▸ Supplied material:
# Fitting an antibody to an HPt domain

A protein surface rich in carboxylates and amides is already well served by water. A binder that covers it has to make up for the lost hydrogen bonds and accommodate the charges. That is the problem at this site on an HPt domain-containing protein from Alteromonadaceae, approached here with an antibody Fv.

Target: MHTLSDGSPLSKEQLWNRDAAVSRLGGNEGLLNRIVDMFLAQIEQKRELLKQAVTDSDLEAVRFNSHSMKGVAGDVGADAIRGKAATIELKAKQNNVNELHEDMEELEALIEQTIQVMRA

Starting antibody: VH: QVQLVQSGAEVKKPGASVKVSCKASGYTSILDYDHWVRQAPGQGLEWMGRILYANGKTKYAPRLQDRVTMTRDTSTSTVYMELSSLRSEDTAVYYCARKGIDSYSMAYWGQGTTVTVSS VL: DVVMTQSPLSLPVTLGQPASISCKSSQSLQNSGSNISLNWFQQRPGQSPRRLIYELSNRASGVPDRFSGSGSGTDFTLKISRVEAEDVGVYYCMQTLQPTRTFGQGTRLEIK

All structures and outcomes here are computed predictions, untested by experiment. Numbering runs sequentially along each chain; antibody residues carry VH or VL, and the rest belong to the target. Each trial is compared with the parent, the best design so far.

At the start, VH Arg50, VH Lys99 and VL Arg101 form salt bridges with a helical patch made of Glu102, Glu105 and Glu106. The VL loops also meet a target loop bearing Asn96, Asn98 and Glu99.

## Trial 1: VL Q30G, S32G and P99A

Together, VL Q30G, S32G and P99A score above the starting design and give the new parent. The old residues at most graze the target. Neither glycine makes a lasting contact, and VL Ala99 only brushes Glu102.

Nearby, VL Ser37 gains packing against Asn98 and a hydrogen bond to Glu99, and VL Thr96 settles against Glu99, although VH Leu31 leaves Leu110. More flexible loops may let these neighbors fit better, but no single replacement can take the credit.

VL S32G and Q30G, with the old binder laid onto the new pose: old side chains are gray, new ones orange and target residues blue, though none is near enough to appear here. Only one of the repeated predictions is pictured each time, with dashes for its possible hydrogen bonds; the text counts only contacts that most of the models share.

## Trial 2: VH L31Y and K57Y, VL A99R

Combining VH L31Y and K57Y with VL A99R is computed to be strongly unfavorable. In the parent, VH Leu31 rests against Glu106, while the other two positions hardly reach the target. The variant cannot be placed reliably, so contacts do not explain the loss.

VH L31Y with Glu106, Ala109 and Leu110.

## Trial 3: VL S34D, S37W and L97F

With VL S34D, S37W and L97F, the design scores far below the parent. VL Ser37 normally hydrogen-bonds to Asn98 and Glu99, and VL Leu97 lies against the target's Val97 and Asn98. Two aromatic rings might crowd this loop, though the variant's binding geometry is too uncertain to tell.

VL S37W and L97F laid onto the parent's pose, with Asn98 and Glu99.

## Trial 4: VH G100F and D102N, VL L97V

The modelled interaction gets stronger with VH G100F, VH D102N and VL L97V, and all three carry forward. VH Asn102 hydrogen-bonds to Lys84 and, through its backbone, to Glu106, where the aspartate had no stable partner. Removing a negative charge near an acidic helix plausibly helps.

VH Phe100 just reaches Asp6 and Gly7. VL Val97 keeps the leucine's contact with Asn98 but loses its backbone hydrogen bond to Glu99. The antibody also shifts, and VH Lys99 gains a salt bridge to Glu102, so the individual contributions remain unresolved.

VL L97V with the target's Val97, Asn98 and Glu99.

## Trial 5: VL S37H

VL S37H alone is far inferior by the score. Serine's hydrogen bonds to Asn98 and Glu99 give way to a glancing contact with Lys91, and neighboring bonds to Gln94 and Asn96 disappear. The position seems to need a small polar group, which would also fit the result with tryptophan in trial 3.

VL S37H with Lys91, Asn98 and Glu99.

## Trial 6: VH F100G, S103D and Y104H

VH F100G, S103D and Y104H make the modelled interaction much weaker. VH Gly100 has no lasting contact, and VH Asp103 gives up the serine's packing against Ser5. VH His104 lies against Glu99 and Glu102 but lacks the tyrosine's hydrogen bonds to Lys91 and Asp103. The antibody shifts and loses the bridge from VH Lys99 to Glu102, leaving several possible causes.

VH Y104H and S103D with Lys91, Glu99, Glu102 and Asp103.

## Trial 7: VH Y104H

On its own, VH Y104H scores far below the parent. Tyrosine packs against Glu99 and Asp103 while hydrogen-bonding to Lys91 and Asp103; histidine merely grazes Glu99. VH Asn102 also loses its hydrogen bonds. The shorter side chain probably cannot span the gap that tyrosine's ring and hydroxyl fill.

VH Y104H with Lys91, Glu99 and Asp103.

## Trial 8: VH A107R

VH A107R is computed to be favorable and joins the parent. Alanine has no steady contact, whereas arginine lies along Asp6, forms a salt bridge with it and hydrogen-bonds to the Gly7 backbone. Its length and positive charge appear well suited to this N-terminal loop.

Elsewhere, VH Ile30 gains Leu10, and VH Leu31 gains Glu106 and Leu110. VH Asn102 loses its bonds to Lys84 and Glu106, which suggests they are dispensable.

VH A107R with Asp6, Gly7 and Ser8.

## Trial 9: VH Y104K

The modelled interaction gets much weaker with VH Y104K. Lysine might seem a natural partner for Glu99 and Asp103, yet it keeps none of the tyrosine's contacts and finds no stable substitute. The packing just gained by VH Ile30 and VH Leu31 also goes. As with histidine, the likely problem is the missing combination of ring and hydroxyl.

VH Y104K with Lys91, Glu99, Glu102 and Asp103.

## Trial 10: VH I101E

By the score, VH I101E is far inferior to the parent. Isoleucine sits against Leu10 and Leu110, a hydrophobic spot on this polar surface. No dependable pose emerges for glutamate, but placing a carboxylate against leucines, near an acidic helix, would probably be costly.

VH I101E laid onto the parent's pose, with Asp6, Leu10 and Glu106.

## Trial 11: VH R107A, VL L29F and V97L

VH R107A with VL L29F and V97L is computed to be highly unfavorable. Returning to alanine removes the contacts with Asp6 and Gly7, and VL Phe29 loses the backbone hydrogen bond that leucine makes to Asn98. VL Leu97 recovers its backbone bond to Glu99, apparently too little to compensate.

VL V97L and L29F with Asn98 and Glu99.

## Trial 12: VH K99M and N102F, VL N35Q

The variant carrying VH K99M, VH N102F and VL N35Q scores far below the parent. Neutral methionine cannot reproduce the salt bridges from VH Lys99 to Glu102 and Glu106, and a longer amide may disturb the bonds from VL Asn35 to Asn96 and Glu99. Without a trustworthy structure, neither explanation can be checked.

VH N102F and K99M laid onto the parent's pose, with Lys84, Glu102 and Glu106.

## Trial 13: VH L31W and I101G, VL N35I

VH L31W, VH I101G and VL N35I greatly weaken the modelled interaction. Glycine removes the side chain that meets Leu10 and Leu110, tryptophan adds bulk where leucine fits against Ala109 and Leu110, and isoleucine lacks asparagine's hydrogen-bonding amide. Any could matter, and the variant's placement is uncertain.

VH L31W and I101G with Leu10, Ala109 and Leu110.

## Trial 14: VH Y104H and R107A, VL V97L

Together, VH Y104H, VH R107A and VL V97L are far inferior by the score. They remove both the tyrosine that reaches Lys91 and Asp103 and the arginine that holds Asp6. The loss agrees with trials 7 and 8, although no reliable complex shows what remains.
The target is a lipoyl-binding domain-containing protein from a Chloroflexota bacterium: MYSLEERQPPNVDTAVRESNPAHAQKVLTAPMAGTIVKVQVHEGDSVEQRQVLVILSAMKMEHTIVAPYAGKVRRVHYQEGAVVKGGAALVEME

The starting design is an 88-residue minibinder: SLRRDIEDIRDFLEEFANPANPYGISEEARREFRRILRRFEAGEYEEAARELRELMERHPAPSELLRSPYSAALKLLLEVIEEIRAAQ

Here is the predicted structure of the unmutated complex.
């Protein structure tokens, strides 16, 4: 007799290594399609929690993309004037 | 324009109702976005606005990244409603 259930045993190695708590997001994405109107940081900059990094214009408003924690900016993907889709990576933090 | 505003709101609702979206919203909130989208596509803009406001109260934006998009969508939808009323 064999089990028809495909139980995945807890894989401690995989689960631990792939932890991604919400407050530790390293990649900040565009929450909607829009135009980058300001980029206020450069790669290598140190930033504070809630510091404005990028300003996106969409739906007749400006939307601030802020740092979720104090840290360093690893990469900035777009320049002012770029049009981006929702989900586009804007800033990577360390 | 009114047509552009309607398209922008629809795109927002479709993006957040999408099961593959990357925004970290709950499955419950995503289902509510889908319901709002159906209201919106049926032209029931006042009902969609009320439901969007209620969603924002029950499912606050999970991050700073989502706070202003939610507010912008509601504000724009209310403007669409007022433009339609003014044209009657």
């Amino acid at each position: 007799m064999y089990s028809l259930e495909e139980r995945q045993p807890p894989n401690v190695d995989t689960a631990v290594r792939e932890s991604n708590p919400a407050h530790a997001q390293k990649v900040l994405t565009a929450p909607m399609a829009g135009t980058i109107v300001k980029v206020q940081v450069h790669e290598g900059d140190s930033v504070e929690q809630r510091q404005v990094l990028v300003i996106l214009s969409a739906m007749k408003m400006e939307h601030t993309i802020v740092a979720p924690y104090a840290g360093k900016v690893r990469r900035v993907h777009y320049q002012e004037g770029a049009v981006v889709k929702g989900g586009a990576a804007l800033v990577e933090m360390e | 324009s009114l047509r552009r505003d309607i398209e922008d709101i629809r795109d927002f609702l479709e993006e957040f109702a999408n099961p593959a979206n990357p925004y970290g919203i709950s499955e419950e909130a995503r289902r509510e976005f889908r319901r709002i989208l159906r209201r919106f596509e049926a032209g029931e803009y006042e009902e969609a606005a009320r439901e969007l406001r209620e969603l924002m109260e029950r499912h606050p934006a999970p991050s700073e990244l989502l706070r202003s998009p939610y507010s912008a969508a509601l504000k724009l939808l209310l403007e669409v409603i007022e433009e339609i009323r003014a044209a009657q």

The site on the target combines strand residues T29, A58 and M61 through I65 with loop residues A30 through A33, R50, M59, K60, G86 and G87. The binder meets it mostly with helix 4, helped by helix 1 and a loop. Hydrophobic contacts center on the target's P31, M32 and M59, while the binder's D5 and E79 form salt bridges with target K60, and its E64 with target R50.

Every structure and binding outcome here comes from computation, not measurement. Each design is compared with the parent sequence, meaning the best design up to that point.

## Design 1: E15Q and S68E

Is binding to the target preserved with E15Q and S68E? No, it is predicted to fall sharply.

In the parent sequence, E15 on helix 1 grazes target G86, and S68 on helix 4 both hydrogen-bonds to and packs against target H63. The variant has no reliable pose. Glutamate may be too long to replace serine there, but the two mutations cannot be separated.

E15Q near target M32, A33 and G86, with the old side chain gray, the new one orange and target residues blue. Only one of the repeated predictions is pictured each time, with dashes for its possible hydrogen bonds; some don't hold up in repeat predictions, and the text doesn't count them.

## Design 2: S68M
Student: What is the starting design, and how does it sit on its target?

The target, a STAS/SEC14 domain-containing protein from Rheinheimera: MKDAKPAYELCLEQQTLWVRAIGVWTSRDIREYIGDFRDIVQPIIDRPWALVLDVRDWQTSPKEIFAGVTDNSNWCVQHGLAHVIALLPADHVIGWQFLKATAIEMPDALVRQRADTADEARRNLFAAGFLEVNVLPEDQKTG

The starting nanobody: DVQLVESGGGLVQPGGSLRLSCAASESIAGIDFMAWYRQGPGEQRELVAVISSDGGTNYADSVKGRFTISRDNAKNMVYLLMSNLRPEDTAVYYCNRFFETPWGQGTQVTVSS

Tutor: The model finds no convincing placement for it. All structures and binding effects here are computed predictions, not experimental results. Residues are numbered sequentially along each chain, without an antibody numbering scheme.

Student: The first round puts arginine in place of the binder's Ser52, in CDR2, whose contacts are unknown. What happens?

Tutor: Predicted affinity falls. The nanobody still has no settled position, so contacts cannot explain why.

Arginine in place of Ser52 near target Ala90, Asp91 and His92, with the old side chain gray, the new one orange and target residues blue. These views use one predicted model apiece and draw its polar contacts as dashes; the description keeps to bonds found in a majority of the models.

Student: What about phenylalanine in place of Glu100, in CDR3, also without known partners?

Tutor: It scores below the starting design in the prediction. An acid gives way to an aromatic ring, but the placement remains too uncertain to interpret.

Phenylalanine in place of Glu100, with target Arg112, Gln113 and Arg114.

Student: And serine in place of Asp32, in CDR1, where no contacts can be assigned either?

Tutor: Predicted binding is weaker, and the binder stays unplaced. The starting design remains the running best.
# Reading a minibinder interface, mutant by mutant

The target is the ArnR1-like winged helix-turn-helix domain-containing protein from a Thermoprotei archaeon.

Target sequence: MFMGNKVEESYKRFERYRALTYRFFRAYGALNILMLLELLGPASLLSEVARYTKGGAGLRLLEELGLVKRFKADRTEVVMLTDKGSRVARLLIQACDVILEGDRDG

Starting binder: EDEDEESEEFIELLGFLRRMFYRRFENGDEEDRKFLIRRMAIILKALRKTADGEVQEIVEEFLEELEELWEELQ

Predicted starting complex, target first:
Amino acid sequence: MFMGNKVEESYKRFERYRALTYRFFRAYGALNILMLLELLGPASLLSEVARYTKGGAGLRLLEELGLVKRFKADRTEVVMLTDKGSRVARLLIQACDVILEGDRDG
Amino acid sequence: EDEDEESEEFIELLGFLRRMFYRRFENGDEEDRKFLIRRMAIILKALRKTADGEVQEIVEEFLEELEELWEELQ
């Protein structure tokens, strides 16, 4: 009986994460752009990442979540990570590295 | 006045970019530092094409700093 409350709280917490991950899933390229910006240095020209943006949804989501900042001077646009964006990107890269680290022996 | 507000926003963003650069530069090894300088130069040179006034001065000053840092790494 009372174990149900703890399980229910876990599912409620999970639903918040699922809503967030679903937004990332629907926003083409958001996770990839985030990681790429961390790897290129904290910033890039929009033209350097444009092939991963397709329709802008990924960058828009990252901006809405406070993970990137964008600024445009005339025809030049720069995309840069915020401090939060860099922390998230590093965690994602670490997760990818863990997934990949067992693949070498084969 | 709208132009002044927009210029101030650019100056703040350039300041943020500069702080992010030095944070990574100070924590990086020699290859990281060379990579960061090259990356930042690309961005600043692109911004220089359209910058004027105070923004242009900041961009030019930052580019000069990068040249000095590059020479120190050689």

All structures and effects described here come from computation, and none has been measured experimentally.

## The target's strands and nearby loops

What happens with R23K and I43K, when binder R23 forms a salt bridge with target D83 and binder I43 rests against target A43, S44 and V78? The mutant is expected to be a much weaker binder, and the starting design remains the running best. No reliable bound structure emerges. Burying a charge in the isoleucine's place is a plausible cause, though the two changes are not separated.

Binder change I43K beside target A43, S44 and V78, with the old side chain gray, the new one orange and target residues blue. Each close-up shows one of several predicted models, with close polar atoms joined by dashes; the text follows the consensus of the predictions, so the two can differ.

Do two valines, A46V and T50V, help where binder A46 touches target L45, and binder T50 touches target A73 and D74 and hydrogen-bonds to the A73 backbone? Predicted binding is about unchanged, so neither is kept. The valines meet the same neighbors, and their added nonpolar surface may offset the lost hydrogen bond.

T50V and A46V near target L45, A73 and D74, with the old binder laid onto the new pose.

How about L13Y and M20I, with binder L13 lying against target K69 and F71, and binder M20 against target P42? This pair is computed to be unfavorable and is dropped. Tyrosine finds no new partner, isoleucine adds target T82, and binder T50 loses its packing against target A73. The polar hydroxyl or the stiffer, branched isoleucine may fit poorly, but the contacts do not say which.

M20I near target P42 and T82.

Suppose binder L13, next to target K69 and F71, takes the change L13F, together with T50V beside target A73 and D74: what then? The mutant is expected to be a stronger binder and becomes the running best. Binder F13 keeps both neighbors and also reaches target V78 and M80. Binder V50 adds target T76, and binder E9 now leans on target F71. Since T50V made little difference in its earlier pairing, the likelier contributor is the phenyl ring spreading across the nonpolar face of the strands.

▸ What to produce:
Search the listing above for the string "adds" and return each line it appears on.

▸ Task answer:
VH L31W, VH I101G and VL N35I greatly weaken the modelled interaction. Glycine removes the side chain that meets Leu10 and Leu110, tryptophan adds bulk where leucine fits against Ala109 and Leu110, and isoleucine lacks asparagine's hydrogen-bonding amide. Any could matter, and the variant's placement is uncertain.
How about L13Y and M20I, with binder L13 lying against target K69 and F71, and binder M20 against target P42? This pair is computed to be unfavorable and is dropped. Tyrosine finds no new partner, isoleucine adds target T82, and binder T50 loses its packing against target A73. The polar hydroxyl or the stiffer, branched isoleucine may fit poorly, but the contacts do not say which.
Suppose binder L13, next to target K69 and F71, takes the change L13F, together with T50V beside target A73 and D74: what then? The mutant is expected to be a stronger binder and becomes the running best. Binder F13 keeps both neighbors and also reaches target V78 and M80. Binder V50 adds target T76, and binder E9 now leans on target F71. Since T50V made little difference in its earlier pairing, the likelier contributor is the phenyl ring spreading across the nonpolar face of the strands.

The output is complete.